Here is the bi-plot for the first two axes using the log-transformed values:
# Pull out site scores and add original data back to use for bi-plot formatting
df_pca_log_sites <- pca_log %>%
fortify(axes = 1:2) %>%
as_tibble() %>%
filter(Score == "sites") %>%
bind_cols(df_env_log) %>%
left_join(
df_env %>% select(year, wy_index_sac, drought_category),
by = join_by(year)
) %>%
select(-c(Score, Label))
# Create bi-plot
autoplot(
pca_log,
layers = "species",
title = "Log-transformed values, scaling for environmental variables"
) +
geom_text(
data = df_pca_log_sites,
aes(x = PC1, y = PC2, label = year, color = year),
size = 3
) +
scale_color_viridis_c(name = "Year", option = "plasma", end = 0.9) +
theme_bw()
Same bi-plot but use the Sacramento Valley WY Index for the colors:
autoplot(
pca_log,
layers = "species",
title = "Log-transformed values, scaling for environmental variables"
) +
geom_text(
data = df_pca_log_sites,
aes(x = PC1, y = PC2, label = year, color = wy_index_sac),
size = 3
) +
scale_color_viridis_c(name = "Sac WY Index", option = "plasma", end = 0.9) +
theme_bw()
And the same bi-plot with the Drought Synthesis drought classifications for the colors:
autoplot(
pca_log,
layers = "species",
title = "Log-transformed values, scaling for environmental variables"
) +
geom_text(
data = df_pca_log_sites,
aes(x = PC1, y = PC2, label = year, color = drought_category),
size = 3
) +
scale_color_viridis_d(name = "Drought Category", direction = -1) +
theme_bw()
The PCA using log-transformed values looks similar to the one using original values except its flipped upside down and Ammonia and Nitrate are a little further apart.
Overall, Inflow and Salinity are directly opposite each other which isn’t surprising and is confirmed by their strong negative relationship.
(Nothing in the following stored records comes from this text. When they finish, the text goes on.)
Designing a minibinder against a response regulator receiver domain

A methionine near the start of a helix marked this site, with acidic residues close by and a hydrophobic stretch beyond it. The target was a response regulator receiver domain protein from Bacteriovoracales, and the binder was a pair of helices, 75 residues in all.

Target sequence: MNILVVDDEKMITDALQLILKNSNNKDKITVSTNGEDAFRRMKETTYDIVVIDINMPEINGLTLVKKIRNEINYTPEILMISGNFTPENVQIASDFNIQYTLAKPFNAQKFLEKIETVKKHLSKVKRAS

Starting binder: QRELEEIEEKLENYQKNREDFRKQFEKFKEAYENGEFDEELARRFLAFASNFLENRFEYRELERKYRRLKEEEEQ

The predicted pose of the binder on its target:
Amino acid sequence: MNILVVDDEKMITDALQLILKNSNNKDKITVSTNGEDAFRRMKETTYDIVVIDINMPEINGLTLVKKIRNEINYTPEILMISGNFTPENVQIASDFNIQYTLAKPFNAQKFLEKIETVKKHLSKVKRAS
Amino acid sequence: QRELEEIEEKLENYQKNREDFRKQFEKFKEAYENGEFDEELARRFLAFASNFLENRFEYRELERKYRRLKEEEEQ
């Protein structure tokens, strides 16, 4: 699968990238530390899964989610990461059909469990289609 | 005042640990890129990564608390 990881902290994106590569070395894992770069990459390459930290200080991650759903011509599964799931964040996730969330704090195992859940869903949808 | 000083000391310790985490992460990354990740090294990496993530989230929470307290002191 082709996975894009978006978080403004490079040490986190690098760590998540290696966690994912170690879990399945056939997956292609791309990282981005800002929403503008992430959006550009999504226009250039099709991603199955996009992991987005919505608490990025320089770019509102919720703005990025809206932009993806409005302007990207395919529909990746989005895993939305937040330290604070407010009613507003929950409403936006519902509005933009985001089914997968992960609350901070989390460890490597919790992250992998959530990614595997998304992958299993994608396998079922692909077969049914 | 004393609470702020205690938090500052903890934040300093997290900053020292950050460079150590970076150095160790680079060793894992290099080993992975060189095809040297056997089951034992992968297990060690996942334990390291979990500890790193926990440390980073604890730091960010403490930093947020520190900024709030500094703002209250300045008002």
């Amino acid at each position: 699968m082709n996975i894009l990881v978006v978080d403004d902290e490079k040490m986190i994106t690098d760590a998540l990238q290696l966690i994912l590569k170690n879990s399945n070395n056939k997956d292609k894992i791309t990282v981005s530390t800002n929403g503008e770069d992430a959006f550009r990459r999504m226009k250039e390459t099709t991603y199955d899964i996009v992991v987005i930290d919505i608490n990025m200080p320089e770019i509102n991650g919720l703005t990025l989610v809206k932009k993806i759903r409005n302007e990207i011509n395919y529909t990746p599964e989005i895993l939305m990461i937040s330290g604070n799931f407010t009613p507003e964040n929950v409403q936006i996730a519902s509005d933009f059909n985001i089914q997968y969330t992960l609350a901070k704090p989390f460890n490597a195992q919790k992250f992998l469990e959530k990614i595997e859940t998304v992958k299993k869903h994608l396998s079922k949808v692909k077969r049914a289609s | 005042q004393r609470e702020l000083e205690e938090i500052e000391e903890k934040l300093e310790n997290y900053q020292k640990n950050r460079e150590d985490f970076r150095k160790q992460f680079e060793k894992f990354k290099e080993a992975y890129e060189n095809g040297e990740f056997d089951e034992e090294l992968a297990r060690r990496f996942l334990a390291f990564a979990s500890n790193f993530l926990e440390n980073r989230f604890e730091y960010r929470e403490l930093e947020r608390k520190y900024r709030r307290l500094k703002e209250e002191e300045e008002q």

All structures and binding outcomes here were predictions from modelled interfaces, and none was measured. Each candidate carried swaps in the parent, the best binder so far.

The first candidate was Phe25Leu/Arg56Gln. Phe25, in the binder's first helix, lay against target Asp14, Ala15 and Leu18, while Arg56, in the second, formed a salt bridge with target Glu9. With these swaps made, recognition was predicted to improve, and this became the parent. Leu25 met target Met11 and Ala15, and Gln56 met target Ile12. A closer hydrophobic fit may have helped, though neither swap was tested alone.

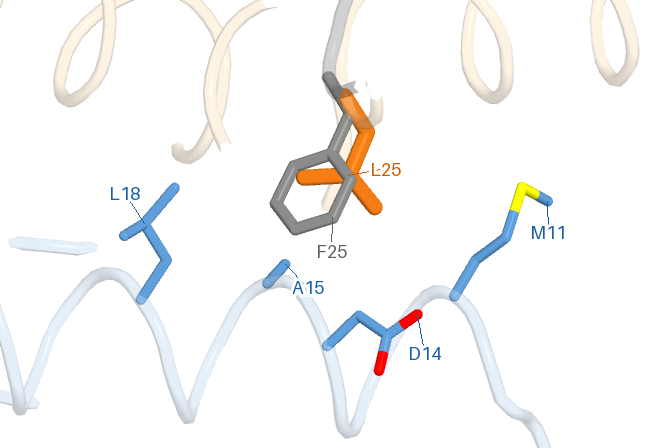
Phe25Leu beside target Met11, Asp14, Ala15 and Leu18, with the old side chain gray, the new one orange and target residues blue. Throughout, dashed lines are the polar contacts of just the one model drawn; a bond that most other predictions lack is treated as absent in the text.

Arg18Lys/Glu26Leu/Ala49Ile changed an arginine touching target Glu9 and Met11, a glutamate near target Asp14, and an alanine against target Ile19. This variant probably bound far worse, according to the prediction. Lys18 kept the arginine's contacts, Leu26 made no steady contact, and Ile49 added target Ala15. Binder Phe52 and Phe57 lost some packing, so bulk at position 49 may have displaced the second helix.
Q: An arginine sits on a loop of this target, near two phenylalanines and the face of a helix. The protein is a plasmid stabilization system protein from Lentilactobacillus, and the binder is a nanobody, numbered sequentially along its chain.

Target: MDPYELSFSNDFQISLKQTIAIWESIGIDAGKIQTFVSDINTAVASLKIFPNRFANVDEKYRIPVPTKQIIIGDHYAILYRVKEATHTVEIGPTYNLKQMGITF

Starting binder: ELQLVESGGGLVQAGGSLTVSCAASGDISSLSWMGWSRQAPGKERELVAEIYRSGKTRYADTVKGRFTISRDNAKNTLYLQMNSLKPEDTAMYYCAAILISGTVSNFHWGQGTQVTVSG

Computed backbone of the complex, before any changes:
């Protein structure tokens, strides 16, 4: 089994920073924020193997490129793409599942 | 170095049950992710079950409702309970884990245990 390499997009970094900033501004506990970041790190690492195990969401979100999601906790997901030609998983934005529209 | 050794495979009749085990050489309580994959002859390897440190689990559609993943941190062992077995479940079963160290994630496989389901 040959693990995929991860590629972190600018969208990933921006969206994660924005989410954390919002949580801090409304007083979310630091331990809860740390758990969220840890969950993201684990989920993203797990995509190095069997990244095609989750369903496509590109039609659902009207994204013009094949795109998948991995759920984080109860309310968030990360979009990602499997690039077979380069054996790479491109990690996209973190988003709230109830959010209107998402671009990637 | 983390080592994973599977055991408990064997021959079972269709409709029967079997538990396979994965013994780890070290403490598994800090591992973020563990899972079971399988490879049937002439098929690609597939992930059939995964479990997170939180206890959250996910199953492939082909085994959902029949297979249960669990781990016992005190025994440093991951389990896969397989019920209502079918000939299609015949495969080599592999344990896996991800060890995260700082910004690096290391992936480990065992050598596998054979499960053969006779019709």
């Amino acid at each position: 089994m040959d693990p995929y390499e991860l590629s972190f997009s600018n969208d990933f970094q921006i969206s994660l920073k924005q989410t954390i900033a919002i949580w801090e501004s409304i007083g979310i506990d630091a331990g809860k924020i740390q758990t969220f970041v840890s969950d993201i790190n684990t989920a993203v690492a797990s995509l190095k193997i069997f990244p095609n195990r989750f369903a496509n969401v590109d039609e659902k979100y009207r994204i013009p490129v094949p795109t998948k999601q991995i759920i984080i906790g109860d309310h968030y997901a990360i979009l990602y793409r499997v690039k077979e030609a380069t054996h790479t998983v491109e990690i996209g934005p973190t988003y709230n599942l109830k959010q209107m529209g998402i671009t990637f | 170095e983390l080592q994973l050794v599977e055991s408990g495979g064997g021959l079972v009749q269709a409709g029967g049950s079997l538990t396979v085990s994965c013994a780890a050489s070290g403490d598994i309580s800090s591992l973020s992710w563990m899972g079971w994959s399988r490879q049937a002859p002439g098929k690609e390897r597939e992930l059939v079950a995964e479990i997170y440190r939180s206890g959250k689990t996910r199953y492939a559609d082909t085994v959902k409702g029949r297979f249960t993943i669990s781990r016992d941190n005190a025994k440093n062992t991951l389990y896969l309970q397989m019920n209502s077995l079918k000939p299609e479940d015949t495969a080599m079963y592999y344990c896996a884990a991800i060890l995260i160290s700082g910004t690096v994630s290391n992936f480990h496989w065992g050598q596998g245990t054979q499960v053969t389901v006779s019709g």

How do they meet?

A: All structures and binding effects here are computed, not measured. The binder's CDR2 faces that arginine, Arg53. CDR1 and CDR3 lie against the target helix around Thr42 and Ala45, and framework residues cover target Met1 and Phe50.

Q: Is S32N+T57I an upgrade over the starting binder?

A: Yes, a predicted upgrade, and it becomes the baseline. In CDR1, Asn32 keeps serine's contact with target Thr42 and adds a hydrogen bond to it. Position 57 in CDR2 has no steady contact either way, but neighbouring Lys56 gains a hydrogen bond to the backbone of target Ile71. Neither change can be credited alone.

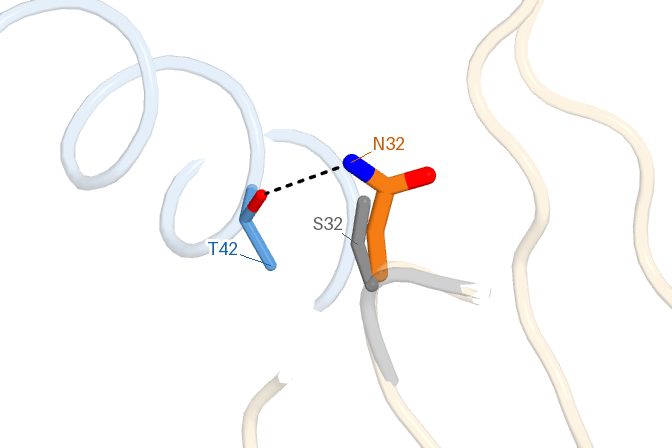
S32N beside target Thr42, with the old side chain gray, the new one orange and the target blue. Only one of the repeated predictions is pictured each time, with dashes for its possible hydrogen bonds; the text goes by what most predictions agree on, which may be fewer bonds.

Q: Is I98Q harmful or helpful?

It would be best to choose just one of these as an environmental predictor in our analysis. Temperature is also positioned somewhat opposite from Inflow, but their correlation coefficient isn’t as strong, so we could keep Temperature. For the remaining variables, we can try to include all of them for now. Looking at the PCA bi-plot using the original units, Ammonia and Nitrate are fairly close to each other and the Nitrate arrow is a little longer, suggesting that we should include Nitrate and drop Ammonia. However, Nitrate and Ammonia are positioned a little further apart in the PCA bi-plot using log-transformed values, so maybe we keep both as predictors for now.